Listen to the likes of Lisa the pharmacist, Julio the ad man and Tenessa the graphic designer.
They own small businesses in the region. While they disagree on whether to support Democratic Sen. Barack Obama or Republican Sen. John McCain, foremost on their minds is how the next president will affect their businesses.
“The economy and the country are badly hurting,” said Julio Colmenares, who owns CGR Creative in Charlotte. “Something has to change, that's for sure.”
He and other owners worry whether they can grow their businesses, if health care changes will affect their companies and whether the next president can fix the economy.
Small businesses are a lucrative target for candidates: About half of all private sector employees work for small companies, according to the U.S. Small Business Administration. And over the past decade, small businesses have generated 60 percent to 80 percent of net new jobs annually.
Yet small-business concerns usually take a backseat in campaigns. This year, however, the candidates needed a way to address the economic crisis in terms that voters could easily grasp, Davidson College political scientist Patrick Sellers said. Joe the Plumber, who questioned Obama about his economic policies at a campaign event, provided McCain a way to do that. A recent survey by the National Federation of Independent Business, which advocates for small and independent businesses, found that optimism among small-business owners remained at recession levels nationally.

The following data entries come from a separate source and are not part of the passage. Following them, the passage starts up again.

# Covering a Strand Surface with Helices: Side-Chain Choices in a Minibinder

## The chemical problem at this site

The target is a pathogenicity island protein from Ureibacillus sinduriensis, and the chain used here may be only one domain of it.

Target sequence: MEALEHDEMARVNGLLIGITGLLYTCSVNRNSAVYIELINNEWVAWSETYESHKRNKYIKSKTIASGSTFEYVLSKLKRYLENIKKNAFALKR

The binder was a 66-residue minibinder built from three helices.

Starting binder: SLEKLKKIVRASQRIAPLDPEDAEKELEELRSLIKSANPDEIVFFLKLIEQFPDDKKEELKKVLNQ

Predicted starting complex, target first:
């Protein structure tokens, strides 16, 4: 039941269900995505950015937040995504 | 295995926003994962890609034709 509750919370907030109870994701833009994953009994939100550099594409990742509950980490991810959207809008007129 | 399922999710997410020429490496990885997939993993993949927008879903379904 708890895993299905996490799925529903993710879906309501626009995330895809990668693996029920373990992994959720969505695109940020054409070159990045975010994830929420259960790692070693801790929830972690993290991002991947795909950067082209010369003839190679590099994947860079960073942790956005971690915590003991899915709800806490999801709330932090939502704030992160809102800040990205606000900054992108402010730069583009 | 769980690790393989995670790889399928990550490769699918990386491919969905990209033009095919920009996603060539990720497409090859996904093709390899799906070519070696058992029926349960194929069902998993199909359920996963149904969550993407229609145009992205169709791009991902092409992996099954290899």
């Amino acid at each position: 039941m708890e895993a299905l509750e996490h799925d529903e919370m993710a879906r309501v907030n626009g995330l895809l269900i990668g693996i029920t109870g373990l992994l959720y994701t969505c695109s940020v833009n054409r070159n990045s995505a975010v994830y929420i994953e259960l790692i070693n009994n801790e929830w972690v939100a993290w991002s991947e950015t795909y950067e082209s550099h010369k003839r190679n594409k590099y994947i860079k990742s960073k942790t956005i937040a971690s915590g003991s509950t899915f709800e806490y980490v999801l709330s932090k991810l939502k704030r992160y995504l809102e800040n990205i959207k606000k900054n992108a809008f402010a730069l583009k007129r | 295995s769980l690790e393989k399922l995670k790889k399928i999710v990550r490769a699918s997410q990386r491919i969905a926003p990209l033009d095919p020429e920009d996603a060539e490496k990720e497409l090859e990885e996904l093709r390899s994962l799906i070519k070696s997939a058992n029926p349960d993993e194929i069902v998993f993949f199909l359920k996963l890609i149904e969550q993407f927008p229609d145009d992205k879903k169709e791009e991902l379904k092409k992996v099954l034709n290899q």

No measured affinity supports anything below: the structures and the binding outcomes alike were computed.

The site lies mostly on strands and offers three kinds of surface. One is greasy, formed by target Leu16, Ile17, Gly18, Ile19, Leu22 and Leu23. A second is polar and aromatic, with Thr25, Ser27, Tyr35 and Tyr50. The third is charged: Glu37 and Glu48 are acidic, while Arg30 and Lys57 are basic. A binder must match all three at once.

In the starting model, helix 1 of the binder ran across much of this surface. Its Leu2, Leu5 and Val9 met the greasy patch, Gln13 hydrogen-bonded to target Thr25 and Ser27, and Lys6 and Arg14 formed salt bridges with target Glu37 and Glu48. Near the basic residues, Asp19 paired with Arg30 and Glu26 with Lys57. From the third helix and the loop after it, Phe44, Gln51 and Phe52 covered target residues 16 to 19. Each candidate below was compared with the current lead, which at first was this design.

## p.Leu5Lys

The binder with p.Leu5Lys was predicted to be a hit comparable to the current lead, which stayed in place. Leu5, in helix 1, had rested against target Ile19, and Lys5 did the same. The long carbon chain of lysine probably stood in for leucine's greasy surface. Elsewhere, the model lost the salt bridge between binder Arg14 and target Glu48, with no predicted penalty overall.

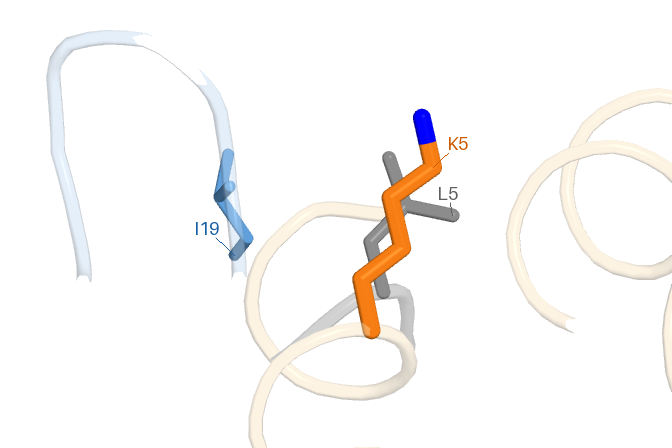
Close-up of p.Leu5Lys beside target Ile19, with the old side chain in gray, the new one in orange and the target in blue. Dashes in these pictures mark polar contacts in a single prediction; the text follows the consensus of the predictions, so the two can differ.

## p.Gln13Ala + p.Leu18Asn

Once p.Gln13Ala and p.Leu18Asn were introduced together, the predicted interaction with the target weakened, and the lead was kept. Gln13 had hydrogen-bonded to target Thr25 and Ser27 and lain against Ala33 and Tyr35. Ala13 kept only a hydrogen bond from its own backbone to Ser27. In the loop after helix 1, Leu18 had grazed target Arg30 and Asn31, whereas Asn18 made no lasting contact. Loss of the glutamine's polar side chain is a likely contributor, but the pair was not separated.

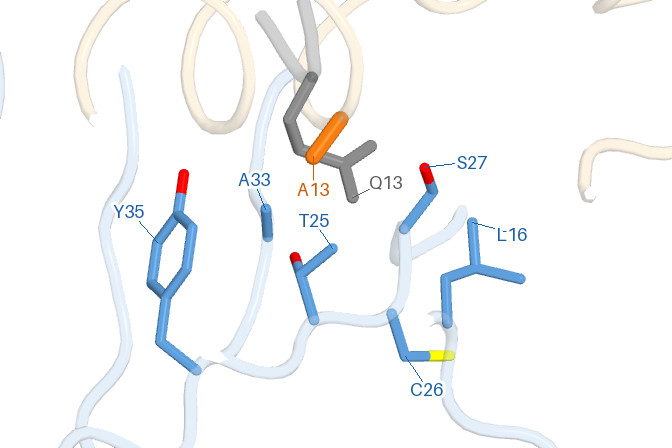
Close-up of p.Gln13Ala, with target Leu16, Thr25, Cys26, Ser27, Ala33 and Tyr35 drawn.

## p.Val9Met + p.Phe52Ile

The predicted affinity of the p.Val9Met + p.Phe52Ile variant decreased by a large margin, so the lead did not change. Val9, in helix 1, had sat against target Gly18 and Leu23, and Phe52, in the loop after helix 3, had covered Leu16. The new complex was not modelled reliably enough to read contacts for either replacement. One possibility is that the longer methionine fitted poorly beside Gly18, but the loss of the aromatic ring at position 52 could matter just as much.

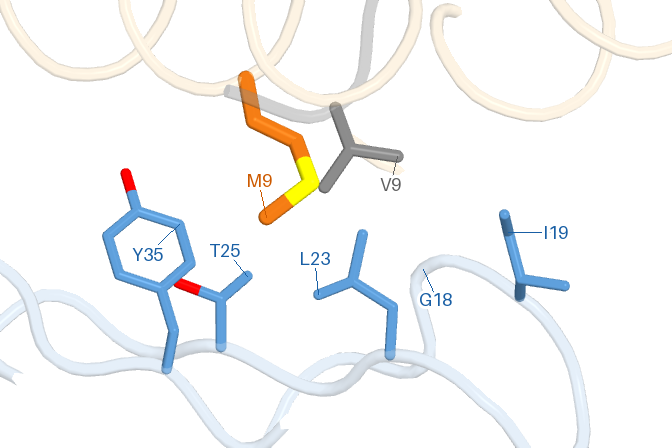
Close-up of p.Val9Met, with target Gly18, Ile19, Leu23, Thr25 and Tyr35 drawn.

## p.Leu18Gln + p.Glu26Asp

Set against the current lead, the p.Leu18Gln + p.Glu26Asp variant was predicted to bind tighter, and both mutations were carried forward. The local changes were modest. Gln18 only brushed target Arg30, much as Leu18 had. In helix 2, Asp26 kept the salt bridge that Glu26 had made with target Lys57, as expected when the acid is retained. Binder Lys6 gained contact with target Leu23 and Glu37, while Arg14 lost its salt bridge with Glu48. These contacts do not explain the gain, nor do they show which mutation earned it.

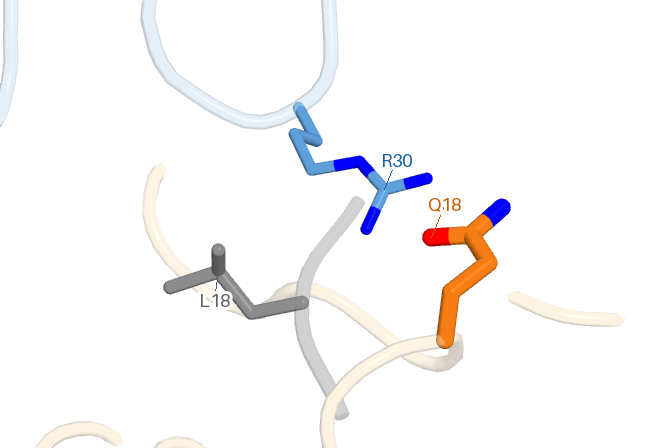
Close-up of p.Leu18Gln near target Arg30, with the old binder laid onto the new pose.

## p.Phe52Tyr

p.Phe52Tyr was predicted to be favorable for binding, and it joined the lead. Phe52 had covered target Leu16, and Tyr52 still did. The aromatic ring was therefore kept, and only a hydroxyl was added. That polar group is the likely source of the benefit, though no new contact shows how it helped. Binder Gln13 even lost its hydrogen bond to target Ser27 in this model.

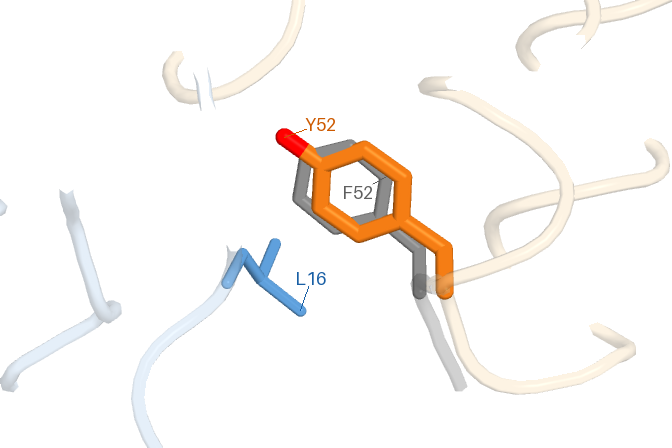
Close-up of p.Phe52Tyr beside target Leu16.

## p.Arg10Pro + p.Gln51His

Lisa Honeycutt, who owns Tega Cay Family Pharmacy in Fort Mill, S.C., has an up-close view.
Several months ago, as gas prices started spiking, Honeycutt said she noticed a decrease in prescriptions by some customers because “people are making choices between medication and eating.”
A recent New York Times story stated consumers are using fewer prescription drugs for the first time in a decade. Doctors and other experts told the paper that the economy was a big factor in the decline.
Honeycutt said she may vote for Obama, even though she generally favors Republicans, because his health care plans make more sense to her. She did not think the health care tax credits McCain is proposing – $2,500 for individuals and $5,000 for families – is a realistic number. Her nearly 4-year-old business, with four employees, is still doing well, she said, although she remains concerned about what would happen if her taxes rise.
Obama has said he wants to end certain tax breaks for individuals who earn more than $200,000 or families earning more than $250,000; McCain does not.
Colmenares said he may support McCain because he dislikes the $250,000 threshold and he'd prefer a tax cut, so he can increase the size of his business or pass along the benefits to the employees in his eight-person shop.
But the Venezuela native is disappointed that neither candidate has focused much on immigration issues, which he sees as a big concern for employers, especially given the state's growing Latino population. Census data show that the Carolinas' Latino population continues to be among the highest in the nation, with more than 800,000 people last year, a number that many believe is actually much higher.
Tenessa Moore, owner and sole employee of Moore Creative Ink, a graphic design business in Charlotte, is focused on taxes and finding more funding sources. “What matters to me as a small business owner is what you can do to make the economy better,” she said. “I'd like to bring in more employees, but I need the cash flow and it's not there.”
Potential clients have told her they cannot afford to spend money now. Moore thinks Obama has a better handle on the economy, and would be able to help small-business owners because he is interested in helping people who are not in the highest tax brackets. “Don't give (tax breaks) to someone who doesn't need the money,” Moore said.
Cheryl Crutchfield has a different take. She owns Casco Signs in Kannapolis with her husband, Kevin. They have 27 employees.
She is leaning McCain, mainly because of a possible tax increase on income over $250,000. “I'd be penalized for the hard work and determination to grow our business so they can give it to people who are not willing to make the extra sacrifices,” she said.